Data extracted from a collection
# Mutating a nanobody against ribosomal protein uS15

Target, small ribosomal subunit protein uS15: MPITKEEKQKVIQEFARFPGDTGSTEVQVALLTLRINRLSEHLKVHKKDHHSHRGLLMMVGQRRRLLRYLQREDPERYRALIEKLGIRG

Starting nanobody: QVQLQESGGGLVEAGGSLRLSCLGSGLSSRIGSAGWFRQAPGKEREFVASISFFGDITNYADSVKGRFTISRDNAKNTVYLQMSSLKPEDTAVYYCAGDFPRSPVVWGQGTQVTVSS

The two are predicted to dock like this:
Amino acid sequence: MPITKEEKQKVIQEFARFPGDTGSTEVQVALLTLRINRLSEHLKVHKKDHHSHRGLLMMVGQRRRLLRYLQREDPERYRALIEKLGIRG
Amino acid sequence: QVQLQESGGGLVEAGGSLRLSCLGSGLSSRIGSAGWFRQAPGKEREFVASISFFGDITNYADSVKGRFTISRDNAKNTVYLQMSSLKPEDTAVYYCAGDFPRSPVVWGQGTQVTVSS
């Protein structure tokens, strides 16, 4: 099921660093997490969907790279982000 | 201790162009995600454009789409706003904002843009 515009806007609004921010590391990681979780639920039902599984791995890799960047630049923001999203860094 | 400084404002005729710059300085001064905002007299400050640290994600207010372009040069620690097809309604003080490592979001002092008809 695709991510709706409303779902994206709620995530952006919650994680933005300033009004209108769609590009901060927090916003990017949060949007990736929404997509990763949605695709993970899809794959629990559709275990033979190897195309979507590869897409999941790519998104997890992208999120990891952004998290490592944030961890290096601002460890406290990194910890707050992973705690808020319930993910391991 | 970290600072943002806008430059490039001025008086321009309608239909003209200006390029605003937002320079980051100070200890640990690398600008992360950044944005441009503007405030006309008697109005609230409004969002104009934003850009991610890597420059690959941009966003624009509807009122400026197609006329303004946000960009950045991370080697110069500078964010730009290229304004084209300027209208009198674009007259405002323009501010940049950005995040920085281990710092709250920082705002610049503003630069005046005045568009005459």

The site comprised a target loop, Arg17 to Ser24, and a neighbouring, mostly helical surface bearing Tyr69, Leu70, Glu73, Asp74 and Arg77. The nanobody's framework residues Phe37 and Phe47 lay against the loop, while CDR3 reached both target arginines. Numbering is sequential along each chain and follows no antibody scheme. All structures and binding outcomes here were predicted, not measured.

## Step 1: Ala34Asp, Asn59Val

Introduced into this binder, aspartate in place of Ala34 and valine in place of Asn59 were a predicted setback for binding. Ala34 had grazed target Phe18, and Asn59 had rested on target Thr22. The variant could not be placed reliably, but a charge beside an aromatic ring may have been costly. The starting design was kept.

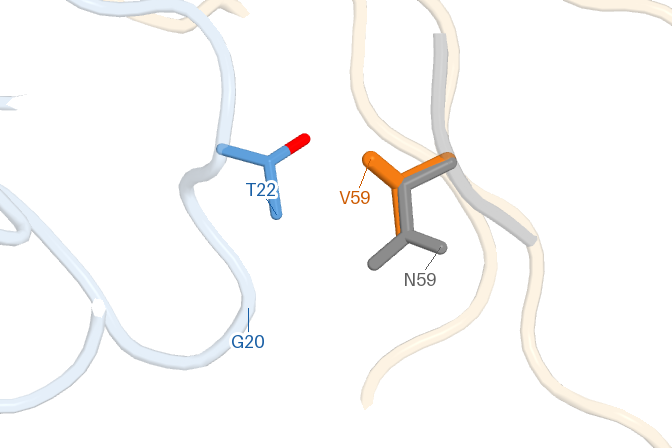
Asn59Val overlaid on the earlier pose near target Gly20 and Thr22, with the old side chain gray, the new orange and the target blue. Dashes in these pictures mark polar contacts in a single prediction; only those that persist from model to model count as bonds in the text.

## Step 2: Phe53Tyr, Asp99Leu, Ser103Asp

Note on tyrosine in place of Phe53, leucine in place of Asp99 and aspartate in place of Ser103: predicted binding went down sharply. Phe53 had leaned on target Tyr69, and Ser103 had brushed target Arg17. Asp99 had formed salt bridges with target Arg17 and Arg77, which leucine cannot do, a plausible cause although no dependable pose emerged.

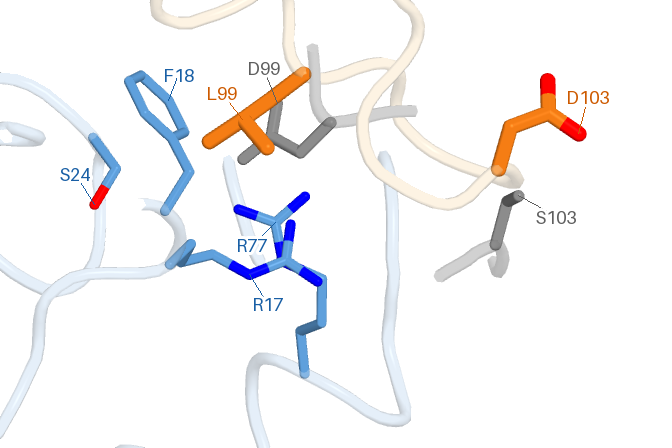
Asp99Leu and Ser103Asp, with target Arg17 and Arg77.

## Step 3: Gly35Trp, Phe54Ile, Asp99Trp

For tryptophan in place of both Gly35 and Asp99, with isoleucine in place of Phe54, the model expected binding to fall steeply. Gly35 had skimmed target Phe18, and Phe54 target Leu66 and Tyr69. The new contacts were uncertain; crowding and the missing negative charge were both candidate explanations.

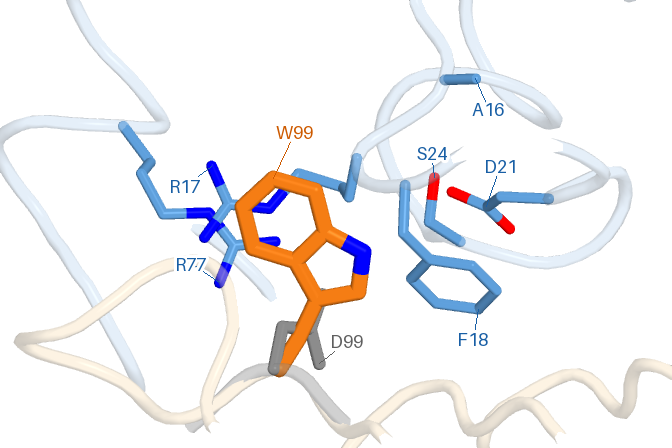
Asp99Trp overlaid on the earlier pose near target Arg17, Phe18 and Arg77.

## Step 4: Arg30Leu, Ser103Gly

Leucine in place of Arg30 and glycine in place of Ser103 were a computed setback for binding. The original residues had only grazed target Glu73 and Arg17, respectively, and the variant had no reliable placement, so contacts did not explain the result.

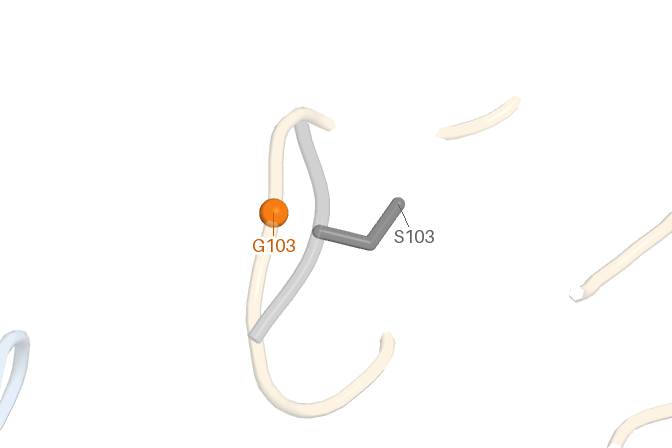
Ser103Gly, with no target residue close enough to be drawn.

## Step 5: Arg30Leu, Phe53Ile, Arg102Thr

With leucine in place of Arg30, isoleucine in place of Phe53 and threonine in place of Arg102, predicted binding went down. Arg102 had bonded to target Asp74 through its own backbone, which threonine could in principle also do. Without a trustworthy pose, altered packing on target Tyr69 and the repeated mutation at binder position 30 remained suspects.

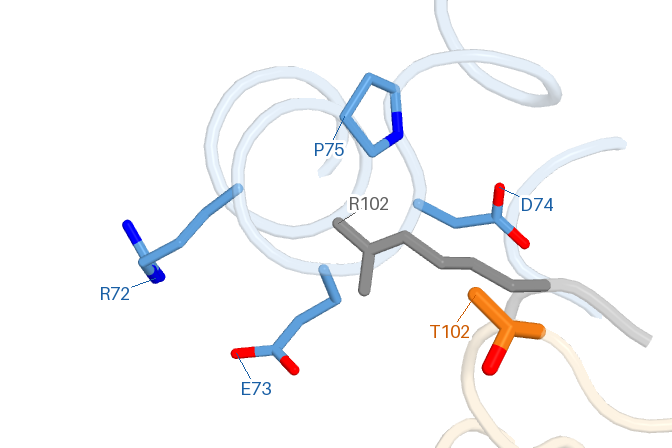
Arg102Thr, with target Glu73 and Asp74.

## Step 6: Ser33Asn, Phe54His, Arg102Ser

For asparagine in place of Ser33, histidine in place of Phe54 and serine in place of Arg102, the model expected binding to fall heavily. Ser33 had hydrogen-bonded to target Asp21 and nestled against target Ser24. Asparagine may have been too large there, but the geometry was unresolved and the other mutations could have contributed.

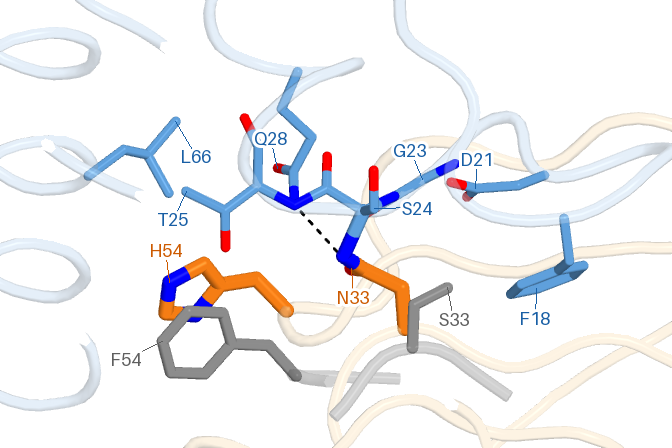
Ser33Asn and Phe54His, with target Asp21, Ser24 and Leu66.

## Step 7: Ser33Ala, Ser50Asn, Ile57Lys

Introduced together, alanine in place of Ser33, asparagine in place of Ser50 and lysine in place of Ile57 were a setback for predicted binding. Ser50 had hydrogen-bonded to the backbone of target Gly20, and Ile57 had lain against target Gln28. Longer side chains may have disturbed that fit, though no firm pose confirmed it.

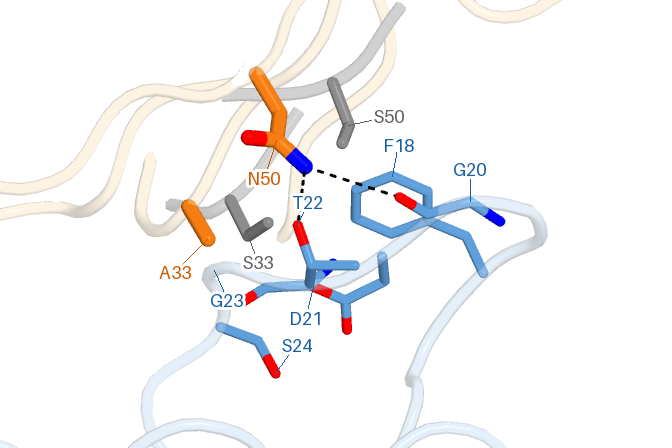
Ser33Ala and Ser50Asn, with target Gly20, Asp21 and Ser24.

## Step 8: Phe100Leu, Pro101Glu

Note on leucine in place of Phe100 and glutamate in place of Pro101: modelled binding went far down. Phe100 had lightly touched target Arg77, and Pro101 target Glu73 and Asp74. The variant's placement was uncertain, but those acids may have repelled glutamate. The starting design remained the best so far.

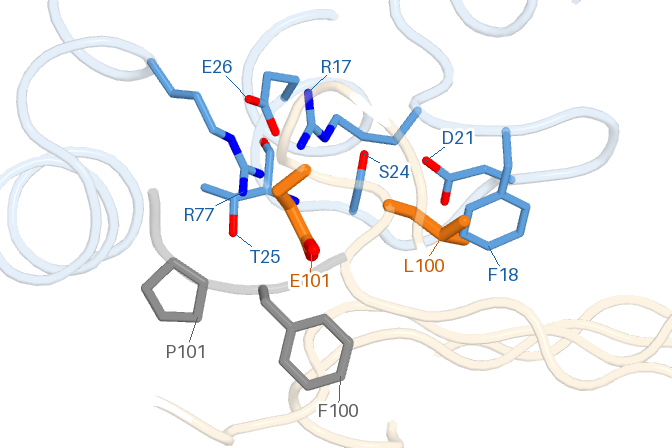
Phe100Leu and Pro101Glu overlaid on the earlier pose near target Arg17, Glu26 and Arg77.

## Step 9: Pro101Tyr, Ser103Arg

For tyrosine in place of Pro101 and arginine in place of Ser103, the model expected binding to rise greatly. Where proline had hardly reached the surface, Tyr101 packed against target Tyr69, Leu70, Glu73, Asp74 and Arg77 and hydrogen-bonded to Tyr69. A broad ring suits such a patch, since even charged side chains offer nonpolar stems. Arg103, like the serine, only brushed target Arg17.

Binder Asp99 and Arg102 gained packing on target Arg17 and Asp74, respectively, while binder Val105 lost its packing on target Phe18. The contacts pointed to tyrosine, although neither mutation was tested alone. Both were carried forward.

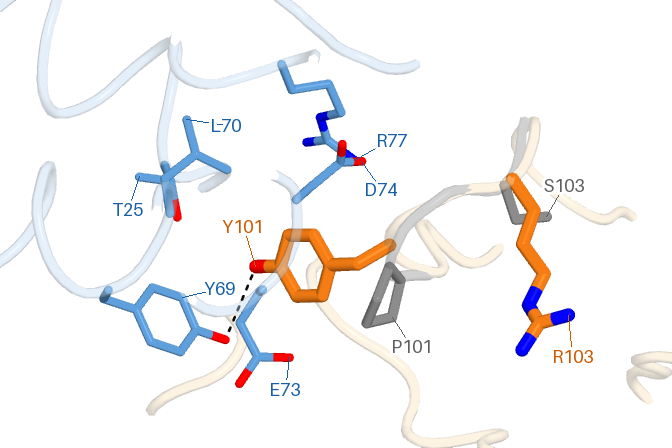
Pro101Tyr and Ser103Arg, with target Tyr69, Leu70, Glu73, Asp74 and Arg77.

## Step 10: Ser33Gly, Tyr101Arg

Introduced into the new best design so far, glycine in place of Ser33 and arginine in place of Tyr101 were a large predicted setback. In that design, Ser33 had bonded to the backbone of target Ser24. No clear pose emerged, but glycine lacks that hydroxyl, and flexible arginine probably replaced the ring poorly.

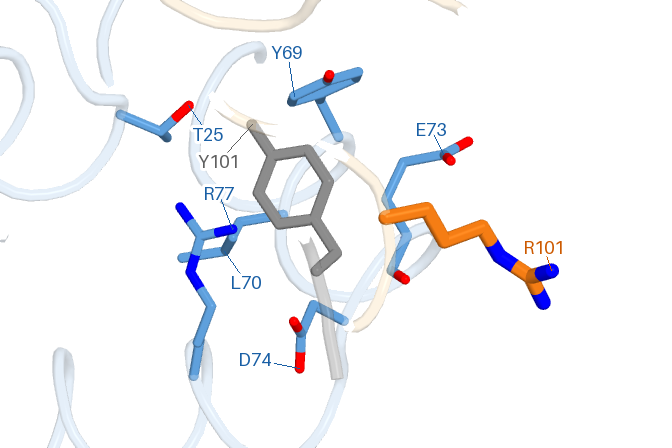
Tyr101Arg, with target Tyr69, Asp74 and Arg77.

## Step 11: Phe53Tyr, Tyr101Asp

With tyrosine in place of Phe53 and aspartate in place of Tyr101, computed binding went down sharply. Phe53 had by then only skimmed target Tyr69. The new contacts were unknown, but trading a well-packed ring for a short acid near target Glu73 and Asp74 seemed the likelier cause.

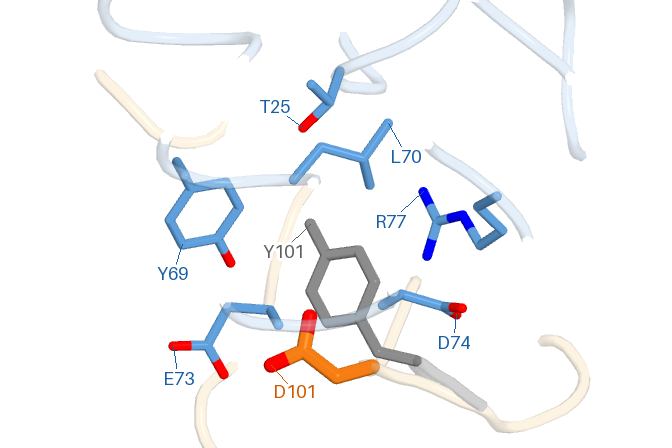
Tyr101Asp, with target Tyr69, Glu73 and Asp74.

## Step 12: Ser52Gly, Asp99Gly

## PROBLEM STATEMENT
Retype the records above exactly, from their first line through the line that contains "## Step 1: Ala34Asp, Asn59Val", and stop there.

## RESPONSE AREA
# Mutating a nanobody against ribosomal protein uS15

Target, small ribosomal subunit protein uS15: MPITKEEKQKVIQEFARFPGDTGSTEVQVALLTLRINRLSEHLKVHKKDHHSHRGLLMMVGQRRRLLRYLQREDPERYRALIEKLGIRG

Starting nanobody: QVQLQESGGGLVEAGGSLRLSCLGSGLSSRIGSAGWFRQAPGKEREFVASISFFGDITNYADSVKGRFTISRDNAKNTVYLQMSSLKPEDTAVYYCAGDFPRSPVVWGQGTQVTVSS

The two are predicted to dock like this:
Amino acid sequence: MPITKEEKQKVIQEFARFPGDTGSTEVQVALLTLRINRLSEHLKVHKKDHHSHRGLLMMVGQRRRLLRYLQREDPERYRALIEKLGIRG
Amino acid sequence: QVQLQESGGGLVEAGGSLRLSCLGSGLSSRIGSAGWFRQAPGKEREFVASISFFGDITNYADSVKGRFTISRDNAKNTVYLQMSSLKPEDTAVYYCAGDFPRSPVVWGQGTQVTVSS
């Protein structure tokens, strides 16, 4: 099921660093997490969907790279982000 | 201790162009995600454009789409706003904002843009 515009806007609004921010590391990681979780639920039902599984791995890799960047630049923001999203860094 | 400084404002005729710059300085001064905002007299400050640290994600207010372009040069620690097809309604003080490592979001002092008809 695709991510709706409303779902994206709620995530952006919650994680933005300033009004209108769609590009901060927090916003990017949060949007990736929404997509990763949605695709993970899809794959629990559709275990033979190897195309979507590869897409999941790519998104997890992208999120990891952004998290490592944030961890290096601002460890406290990194910890707050992973705690808020319930993910391991 | 970290600072943002806008430059490039001025008086321009309608239909003209200006390029605003937002320079980051100070200890640990690398600008992360950044944005441009503007405030006309008697109005609230409004969002104009934003850009991610890597420059690959941009966003624009509807009122400026197609006329303004946000960009950045991370080697110069500078964010730009290229304004084209300027209208009198674009007259405002323009501010940049950005995040920085281990710092709250920082705002610049503003630069005046005045568009005459």

The site comprised a target loop, Arg17 to Ser24, and a neighbouring, mostly helical surface bearing Tyr69, Leu70, Glu73, Asp74 and Arg77. The nanobody's framework residues Phe37 and Phe47 lay against the loop, while CDR3 reached both target arginines. Numbering is sequential along each chain and follows no antibody scheme. All structures and binding outcomes here were predicted, not measured.

## Step 1: Ala34Asp, Asn59Val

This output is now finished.